▸ **Aim of the task**
Everything from the first line of the entries below through the line holding "In silico complex, binder" must be printed exactly as written.

▸ **Extracted information**
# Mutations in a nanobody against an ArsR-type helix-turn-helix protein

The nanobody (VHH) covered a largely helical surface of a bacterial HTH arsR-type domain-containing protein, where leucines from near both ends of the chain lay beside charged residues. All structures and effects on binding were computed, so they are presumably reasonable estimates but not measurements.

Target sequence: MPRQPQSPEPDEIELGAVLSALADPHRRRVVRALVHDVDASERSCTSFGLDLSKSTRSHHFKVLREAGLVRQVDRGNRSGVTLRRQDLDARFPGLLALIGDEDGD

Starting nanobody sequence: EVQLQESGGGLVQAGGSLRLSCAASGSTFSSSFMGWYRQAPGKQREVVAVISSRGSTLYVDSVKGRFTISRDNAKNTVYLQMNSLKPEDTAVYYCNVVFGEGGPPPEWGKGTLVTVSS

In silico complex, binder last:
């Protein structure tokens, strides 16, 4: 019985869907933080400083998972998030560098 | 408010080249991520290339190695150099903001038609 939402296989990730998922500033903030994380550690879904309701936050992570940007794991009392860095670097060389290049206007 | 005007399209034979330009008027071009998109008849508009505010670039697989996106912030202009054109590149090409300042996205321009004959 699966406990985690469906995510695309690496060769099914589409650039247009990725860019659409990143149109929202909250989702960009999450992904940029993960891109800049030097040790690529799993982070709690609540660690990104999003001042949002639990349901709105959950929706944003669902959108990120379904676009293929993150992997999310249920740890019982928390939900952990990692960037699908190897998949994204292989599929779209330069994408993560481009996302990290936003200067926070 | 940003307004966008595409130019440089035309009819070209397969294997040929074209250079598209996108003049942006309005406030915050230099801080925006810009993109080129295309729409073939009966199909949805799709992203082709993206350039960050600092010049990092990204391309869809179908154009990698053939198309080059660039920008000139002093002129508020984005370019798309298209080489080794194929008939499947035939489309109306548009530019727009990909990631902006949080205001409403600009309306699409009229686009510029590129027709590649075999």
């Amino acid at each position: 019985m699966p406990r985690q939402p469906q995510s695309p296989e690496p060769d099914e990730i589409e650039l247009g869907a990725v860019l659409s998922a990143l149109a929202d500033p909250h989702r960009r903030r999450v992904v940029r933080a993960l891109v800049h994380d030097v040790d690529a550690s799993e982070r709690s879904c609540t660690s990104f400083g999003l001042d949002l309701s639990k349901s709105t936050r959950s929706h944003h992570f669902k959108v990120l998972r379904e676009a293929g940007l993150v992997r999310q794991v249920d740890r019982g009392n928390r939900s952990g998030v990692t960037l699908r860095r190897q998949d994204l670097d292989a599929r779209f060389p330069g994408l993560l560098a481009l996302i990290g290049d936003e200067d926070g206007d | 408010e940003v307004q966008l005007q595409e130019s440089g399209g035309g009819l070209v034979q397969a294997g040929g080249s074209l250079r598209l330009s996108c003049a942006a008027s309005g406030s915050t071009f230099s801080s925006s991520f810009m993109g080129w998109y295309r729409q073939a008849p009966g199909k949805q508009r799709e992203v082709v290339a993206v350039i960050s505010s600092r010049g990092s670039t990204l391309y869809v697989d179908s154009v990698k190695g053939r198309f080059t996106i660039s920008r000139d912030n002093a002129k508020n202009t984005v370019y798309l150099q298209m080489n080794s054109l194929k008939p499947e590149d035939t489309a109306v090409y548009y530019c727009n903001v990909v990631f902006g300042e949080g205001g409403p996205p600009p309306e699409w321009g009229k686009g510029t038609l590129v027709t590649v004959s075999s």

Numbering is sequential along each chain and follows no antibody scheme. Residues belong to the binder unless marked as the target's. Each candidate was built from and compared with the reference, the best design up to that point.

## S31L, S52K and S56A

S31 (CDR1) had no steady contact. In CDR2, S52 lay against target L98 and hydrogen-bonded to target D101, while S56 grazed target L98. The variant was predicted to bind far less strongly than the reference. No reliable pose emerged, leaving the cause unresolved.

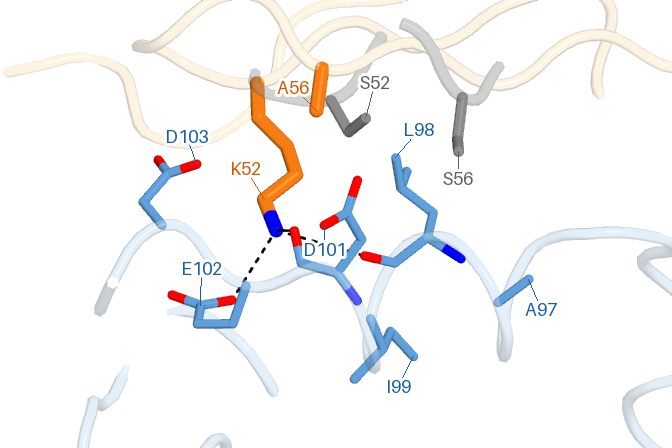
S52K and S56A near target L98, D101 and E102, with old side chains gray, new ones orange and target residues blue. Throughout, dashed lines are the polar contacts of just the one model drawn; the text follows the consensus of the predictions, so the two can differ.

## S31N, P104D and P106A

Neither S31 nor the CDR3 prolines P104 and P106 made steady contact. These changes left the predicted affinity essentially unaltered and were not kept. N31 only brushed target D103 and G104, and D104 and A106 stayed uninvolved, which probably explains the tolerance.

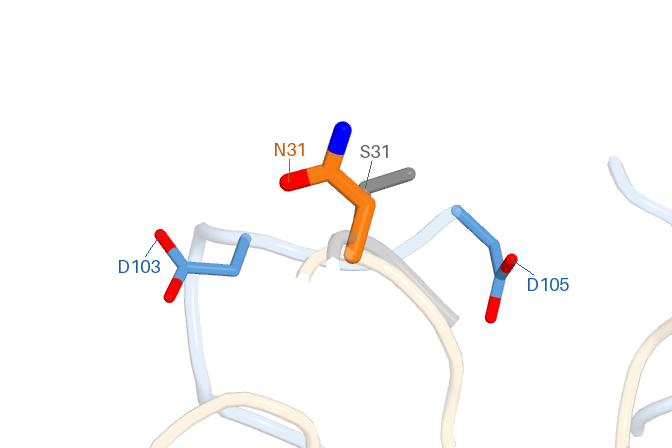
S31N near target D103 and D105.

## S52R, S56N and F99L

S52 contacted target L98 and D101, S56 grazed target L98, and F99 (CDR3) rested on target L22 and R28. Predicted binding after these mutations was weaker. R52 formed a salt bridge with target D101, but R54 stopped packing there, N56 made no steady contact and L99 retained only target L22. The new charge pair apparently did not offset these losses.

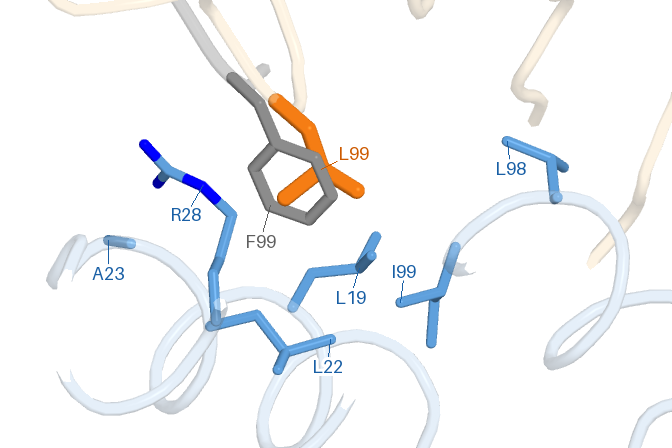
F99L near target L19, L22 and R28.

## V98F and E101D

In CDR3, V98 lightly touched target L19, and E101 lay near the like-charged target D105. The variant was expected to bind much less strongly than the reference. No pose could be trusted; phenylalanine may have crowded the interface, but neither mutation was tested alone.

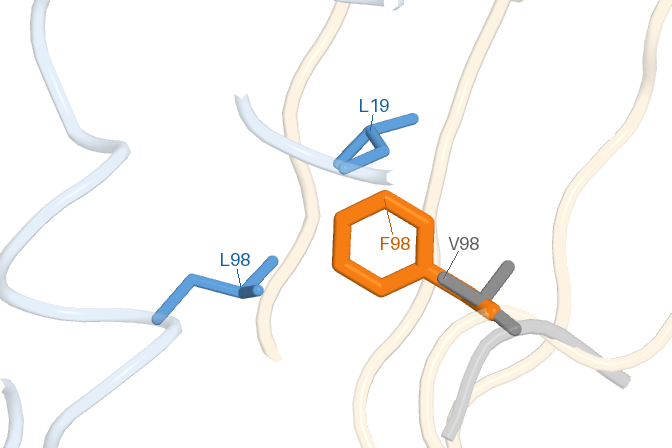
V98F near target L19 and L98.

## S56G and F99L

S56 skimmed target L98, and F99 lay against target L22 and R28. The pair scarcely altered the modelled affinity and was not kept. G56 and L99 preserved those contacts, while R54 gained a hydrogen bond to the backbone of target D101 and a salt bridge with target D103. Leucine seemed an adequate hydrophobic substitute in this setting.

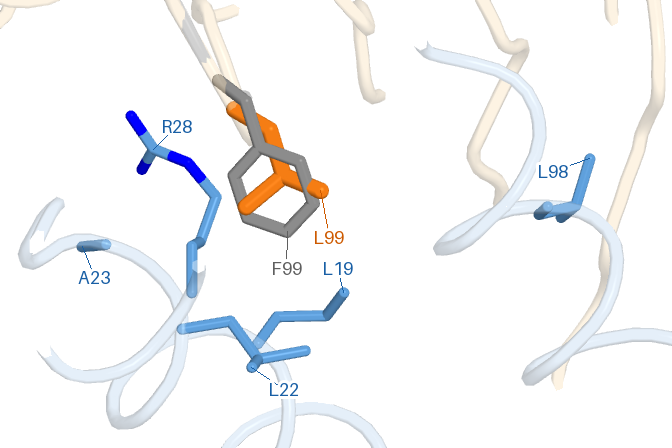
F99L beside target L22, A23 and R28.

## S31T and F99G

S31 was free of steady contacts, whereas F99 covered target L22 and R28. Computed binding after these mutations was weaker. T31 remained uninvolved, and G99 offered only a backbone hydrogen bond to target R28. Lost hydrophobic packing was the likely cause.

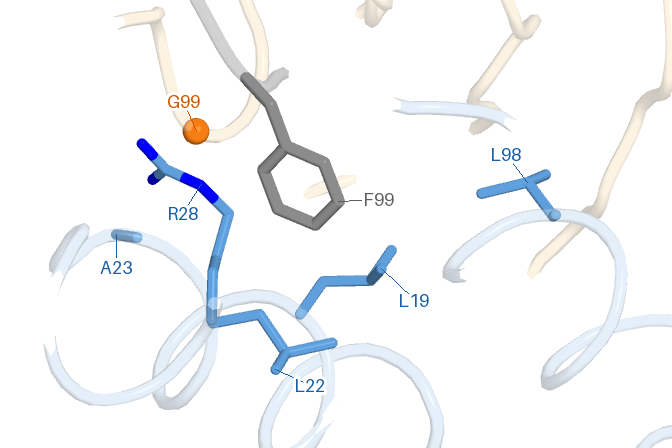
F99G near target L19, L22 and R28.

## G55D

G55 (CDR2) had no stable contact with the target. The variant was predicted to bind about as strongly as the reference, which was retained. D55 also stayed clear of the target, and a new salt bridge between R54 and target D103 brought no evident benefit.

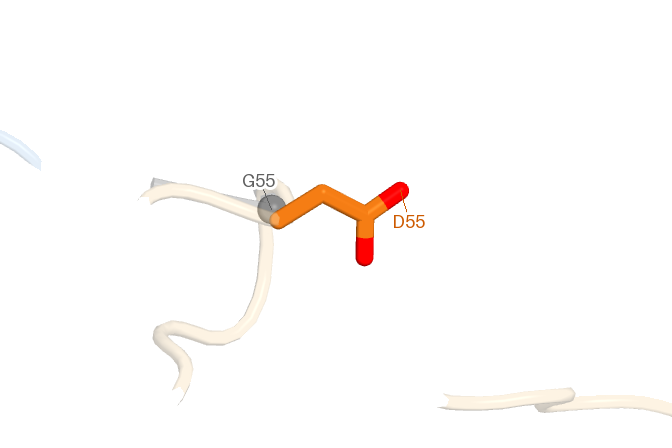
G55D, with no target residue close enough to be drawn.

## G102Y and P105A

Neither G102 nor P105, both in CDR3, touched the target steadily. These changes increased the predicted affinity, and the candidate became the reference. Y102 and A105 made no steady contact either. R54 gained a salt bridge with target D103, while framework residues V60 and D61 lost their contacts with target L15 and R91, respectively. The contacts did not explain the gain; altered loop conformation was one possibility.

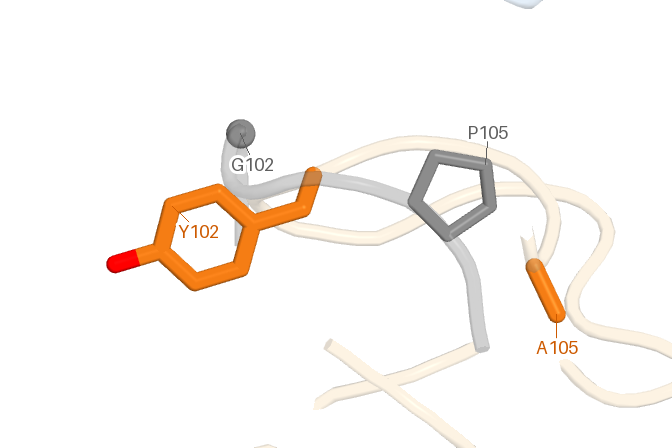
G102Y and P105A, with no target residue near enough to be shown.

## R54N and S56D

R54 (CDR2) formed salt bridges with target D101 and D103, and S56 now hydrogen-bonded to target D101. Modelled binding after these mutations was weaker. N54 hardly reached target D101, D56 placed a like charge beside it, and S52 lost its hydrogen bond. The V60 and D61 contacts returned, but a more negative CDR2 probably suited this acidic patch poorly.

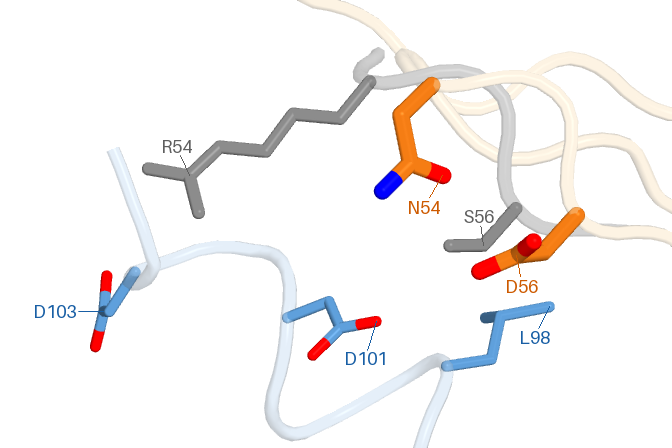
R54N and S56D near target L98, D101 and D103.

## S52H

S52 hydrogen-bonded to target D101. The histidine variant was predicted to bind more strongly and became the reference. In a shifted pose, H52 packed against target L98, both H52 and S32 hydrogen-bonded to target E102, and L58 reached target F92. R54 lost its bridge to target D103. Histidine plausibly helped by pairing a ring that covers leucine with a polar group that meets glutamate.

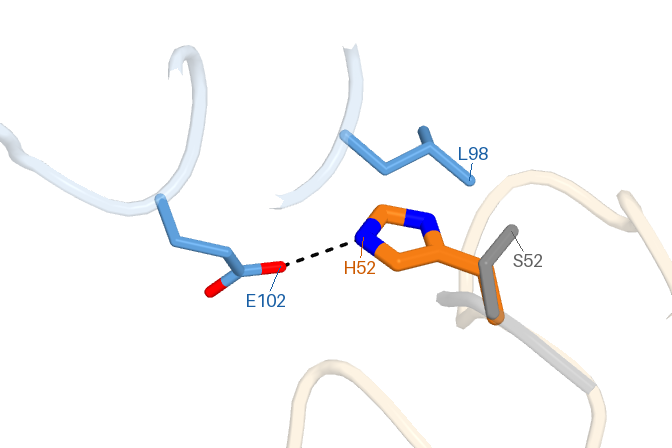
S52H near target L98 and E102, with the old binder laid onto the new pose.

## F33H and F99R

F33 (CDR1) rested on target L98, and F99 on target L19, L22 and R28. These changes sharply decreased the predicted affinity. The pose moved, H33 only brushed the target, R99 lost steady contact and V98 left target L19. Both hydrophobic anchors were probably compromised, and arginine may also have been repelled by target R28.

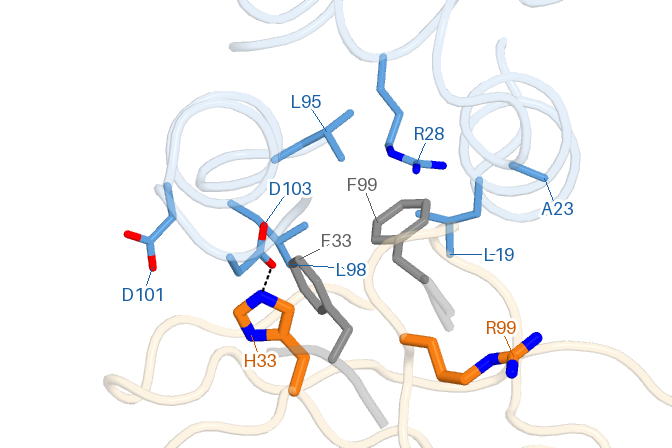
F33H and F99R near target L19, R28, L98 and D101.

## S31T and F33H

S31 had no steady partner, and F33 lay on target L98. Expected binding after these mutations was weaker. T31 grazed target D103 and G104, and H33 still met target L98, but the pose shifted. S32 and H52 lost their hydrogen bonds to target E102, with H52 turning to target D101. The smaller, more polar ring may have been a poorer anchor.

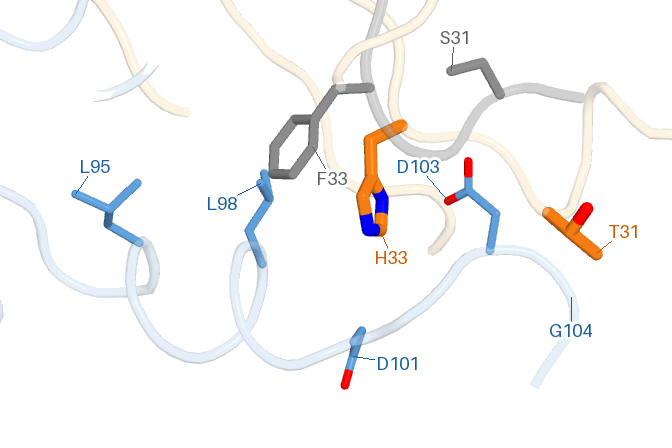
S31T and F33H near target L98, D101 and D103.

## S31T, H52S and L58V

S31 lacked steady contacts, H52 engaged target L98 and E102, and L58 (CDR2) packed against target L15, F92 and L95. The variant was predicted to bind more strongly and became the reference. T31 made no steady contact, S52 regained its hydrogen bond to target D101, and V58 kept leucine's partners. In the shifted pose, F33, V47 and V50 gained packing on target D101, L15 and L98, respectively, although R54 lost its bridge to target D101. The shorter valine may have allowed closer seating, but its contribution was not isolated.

▸ **Solution to this task**
# Mutations in a nanobody against an ArsR-type helix-turn-helix protein

The nanobody (VHH) covered a largely helical surface of a bacterial HTH arsR-type domain-containing protein, where leucines from near both ends of the chain lay beside charged residues. All structures and effects on binding were computed, so they are presumably reasonable estimates but not measurements.

Target sequence: MPRQPQSPEPDEIELGAVLSALADPHRRRVVRALVHDVDASERSCTSFGLDLSKSTRSHHFKVLREAGLVRQVDRGNRSGVTLRRQDLDARFPGLLALIGDEDGD

Starting nanobody sequence: EVQLQESGGGLVQAGGSLRLSCAASGSTFSSSFMGWYRQAPGKQREVVAVISSRGSTLYVDSVKGRFTISRDNAKNTVYLQMNSLKPEDTAVYYCNVVFGEGGPPPEWGKGTLVTVSS

In silico complex, binder last:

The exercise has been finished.